One of LinkOOH’s first clients is Uni-President Enterprises Corp (????), which is promoting a new beverage with an interactive display that invites passersby to play a fruit-chopping game on the giant displays by triggering motion sensors.
While applications currently deployed on the system are still very basic, Lu said that LinkOOH and Hon Hai aim to provide partners with a full array of tools, such as augmented reality technology, contextual and location awareness, and big data analysis to create new and compelling advertising experiences.

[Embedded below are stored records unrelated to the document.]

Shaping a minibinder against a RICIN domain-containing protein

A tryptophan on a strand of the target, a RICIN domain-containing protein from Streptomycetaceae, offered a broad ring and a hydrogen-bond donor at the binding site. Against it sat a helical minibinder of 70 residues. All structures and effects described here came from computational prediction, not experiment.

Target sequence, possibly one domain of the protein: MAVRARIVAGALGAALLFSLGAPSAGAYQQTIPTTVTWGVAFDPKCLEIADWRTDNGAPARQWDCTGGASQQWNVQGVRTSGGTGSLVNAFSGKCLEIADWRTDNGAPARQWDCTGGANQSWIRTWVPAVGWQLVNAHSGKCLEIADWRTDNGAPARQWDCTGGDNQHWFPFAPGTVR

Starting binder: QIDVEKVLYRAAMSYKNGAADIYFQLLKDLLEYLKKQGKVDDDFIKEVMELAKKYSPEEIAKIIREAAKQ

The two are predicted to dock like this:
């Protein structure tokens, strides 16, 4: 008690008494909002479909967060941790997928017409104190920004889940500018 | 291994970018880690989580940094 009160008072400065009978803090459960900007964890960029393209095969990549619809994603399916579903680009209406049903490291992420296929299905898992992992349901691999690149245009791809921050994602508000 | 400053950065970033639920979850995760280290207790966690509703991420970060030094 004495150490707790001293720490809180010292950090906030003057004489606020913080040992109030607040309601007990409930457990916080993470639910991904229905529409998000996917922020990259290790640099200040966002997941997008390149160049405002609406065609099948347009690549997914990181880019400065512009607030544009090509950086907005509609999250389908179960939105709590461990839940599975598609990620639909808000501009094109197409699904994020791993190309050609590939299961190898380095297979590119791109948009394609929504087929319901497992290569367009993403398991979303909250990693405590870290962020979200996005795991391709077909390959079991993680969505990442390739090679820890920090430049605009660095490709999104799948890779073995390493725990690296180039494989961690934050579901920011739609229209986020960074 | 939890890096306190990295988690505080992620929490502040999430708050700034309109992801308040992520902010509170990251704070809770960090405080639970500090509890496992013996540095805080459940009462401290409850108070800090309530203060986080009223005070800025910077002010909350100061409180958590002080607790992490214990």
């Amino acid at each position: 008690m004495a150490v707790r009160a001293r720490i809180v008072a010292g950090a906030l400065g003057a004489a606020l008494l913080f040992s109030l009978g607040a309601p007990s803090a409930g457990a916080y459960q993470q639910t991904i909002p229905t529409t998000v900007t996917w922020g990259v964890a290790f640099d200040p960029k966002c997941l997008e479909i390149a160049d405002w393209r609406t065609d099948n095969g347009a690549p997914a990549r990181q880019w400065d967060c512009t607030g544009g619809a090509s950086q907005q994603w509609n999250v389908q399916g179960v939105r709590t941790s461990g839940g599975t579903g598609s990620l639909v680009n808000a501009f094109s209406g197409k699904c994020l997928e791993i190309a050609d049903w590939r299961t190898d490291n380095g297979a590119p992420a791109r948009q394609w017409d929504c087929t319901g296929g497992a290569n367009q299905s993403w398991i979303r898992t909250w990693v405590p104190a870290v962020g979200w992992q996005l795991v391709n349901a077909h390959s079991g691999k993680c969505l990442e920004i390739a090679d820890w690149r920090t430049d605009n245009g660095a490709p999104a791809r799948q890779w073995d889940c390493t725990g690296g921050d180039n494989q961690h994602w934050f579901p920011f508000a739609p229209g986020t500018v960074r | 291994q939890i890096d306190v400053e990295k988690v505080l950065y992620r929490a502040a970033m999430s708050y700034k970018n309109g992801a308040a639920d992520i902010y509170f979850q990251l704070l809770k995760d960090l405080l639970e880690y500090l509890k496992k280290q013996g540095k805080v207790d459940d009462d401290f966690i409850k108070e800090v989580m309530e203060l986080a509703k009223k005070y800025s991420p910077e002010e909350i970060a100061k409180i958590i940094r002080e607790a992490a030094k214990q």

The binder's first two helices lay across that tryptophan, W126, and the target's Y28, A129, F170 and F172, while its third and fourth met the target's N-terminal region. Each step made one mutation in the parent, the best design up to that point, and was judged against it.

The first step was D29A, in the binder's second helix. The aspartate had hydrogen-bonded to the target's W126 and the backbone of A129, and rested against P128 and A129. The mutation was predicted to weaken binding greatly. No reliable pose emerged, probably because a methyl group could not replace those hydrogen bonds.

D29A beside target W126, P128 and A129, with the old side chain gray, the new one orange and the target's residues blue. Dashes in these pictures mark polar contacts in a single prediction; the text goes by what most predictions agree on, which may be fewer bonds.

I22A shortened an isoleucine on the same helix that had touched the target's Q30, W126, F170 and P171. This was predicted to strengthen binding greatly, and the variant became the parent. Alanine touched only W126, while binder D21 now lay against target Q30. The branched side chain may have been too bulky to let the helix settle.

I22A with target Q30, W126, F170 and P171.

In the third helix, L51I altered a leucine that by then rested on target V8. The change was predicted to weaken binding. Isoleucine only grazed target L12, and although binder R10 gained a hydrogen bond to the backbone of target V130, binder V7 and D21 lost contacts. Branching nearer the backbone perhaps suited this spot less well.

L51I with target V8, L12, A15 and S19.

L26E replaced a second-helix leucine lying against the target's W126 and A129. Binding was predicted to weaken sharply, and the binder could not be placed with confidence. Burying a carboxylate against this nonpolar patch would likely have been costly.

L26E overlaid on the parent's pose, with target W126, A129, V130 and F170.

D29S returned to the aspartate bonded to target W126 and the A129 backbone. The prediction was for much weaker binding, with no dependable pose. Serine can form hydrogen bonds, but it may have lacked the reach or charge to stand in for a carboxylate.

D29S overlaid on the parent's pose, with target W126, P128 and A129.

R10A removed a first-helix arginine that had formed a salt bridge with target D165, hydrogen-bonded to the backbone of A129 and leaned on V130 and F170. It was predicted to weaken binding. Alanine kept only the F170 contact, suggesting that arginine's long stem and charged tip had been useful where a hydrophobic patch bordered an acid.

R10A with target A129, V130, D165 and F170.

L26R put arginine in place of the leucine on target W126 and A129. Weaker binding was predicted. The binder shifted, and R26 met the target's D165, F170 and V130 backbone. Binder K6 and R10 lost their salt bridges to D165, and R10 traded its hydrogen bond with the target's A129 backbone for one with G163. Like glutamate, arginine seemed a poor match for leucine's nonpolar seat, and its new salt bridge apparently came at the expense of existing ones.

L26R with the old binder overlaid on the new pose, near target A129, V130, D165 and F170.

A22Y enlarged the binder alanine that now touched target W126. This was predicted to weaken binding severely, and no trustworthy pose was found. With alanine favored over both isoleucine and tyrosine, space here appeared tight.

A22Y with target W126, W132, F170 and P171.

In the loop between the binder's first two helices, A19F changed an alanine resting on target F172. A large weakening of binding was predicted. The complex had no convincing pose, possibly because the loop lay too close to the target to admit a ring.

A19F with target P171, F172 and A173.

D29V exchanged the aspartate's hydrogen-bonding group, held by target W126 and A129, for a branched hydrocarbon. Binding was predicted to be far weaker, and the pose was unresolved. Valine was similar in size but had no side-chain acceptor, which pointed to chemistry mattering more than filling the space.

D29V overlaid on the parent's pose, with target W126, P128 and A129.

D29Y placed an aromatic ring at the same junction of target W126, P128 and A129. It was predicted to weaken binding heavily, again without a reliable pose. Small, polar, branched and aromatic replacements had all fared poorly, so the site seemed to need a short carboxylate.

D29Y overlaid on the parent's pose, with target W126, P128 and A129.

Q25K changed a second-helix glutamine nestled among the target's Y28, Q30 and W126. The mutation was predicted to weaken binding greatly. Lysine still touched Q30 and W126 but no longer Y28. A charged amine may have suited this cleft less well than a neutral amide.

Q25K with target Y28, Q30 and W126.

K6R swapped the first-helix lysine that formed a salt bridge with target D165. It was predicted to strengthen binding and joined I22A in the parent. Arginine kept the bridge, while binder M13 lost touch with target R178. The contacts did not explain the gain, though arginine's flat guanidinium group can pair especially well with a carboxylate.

Lu also outlined plans to integrate various “smart” capabilities for the platform that would selectively broadcast advertisements according to passersby demographic and preferences, as well as delivering tailored promotional discounts to maximize customer stickiness for brand operations.
“We hope to connect the many screens used by consumers, whether they are on desktops, mobile devices or large digital signs,” Lu said.
Last week, there was a report about InFocus (also owned by Foxconn) working with Taiwan-based IAdea on all-in-one displays being sold in Costcos in Taiwan.